-- Opening Marker --
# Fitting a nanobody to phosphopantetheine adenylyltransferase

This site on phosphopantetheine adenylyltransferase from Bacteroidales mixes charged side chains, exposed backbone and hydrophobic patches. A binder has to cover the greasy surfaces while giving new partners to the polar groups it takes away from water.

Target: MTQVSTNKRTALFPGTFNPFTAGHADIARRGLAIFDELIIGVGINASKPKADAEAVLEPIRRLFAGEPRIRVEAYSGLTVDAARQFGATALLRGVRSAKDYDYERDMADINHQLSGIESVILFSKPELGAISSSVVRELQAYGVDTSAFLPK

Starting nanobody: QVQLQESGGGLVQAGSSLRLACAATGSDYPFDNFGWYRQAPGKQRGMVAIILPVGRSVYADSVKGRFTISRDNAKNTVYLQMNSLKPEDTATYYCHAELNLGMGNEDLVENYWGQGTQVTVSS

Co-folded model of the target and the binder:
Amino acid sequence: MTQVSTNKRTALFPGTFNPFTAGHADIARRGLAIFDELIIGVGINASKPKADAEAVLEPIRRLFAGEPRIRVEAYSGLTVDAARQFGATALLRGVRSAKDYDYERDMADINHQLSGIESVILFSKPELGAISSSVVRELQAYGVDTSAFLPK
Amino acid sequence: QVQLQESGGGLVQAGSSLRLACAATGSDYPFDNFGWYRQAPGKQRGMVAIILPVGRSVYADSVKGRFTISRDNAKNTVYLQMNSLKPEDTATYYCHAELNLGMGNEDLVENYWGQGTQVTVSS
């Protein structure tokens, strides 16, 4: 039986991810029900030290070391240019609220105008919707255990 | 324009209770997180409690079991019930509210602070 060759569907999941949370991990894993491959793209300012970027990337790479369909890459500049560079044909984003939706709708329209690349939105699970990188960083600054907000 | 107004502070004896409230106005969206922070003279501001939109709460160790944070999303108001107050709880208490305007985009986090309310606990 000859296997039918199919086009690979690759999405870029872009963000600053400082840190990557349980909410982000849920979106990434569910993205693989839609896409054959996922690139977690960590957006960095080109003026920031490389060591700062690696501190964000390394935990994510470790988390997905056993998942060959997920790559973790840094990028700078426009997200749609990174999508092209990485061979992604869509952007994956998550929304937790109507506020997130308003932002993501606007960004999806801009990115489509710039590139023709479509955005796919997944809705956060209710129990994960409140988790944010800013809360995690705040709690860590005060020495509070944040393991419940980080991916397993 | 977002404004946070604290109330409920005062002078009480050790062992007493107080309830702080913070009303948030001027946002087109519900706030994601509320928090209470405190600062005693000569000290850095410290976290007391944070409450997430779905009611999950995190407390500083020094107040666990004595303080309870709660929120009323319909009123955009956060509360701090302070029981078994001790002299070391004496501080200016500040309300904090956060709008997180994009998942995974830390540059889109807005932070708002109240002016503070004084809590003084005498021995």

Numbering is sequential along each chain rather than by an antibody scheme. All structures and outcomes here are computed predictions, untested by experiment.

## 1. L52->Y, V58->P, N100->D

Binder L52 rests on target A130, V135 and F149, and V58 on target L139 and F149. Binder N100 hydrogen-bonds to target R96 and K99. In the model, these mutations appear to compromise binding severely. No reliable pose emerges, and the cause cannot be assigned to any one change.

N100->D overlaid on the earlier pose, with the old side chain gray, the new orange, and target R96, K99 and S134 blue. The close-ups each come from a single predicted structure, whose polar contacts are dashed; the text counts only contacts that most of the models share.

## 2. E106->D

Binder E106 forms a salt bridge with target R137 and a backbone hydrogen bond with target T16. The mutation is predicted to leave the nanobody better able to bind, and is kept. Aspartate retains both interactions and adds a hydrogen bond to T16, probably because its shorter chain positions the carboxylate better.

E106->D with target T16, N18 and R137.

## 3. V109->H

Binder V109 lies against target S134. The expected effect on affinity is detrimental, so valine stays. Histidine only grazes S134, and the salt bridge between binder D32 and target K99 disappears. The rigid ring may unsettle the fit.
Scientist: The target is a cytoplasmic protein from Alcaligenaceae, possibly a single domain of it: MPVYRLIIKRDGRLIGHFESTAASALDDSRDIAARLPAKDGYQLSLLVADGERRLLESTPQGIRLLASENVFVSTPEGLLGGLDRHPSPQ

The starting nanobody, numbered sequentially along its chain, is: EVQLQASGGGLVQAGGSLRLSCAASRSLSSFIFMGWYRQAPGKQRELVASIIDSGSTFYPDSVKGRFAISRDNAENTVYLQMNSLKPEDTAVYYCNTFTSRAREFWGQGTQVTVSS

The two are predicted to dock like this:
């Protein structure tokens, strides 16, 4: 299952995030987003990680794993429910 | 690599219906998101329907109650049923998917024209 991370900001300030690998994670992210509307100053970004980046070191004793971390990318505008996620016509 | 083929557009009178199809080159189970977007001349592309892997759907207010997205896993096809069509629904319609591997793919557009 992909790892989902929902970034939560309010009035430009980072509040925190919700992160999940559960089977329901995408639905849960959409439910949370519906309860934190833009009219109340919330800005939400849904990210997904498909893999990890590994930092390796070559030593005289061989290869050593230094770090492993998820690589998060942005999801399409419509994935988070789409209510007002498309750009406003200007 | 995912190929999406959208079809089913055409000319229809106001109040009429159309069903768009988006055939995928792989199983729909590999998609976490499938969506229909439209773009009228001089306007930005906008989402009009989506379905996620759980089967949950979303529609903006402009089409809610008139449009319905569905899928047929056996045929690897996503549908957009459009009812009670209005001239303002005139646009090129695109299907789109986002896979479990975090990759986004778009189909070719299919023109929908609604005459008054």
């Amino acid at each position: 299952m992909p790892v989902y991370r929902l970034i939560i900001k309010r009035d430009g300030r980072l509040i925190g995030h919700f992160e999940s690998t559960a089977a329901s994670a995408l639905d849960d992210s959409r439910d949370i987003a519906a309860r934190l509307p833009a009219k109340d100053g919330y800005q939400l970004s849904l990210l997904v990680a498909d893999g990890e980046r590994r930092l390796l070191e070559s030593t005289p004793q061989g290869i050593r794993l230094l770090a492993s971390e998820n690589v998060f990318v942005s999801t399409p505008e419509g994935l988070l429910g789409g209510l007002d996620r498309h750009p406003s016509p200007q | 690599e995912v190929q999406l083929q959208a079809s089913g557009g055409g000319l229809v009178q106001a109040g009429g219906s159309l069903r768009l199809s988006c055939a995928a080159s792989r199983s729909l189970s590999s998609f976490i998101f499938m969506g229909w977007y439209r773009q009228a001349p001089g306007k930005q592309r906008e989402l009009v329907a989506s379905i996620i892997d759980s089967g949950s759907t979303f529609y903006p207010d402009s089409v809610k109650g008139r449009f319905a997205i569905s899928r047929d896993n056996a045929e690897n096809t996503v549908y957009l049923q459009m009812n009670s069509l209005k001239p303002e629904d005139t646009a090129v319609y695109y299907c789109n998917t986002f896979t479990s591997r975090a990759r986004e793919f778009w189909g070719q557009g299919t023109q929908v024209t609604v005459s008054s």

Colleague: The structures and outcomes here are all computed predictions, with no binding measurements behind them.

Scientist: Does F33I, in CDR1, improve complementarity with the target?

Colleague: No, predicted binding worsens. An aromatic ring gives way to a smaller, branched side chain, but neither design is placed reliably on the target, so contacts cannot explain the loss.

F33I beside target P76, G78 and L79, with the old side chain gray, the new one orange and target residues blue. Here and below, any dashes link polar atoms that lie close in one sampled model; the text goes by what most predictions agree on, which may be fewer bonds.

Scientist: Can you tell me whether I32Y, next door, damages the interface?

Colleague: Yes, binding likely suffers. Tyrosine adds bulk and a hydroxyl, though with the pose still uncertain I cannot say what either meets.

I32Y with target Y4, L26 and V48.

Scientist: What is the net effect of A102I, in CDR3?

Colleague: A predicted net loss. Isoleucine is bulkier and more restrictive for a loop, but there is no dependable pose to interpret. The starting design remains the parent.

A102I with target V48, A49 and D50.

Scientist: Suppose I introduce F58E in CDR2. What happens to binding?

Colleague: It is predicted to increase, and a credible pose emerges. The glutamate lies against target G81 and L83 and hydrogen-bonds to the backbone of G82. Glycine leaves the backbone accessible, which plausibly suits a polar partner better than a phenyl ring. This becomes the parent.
-- Closing Marker --
• Exercise directions
Precisely the lines between those holding "A102I with target V48, A49 and D50." and "Scientist: Suppose I", inclusive, are to be reproduced from the listing above, with nothing added.

• Result of this exercise
A102I with target V48, A49 and D50.

Scientist: Suppose I introduce F58E in CDR2. What happens to binding?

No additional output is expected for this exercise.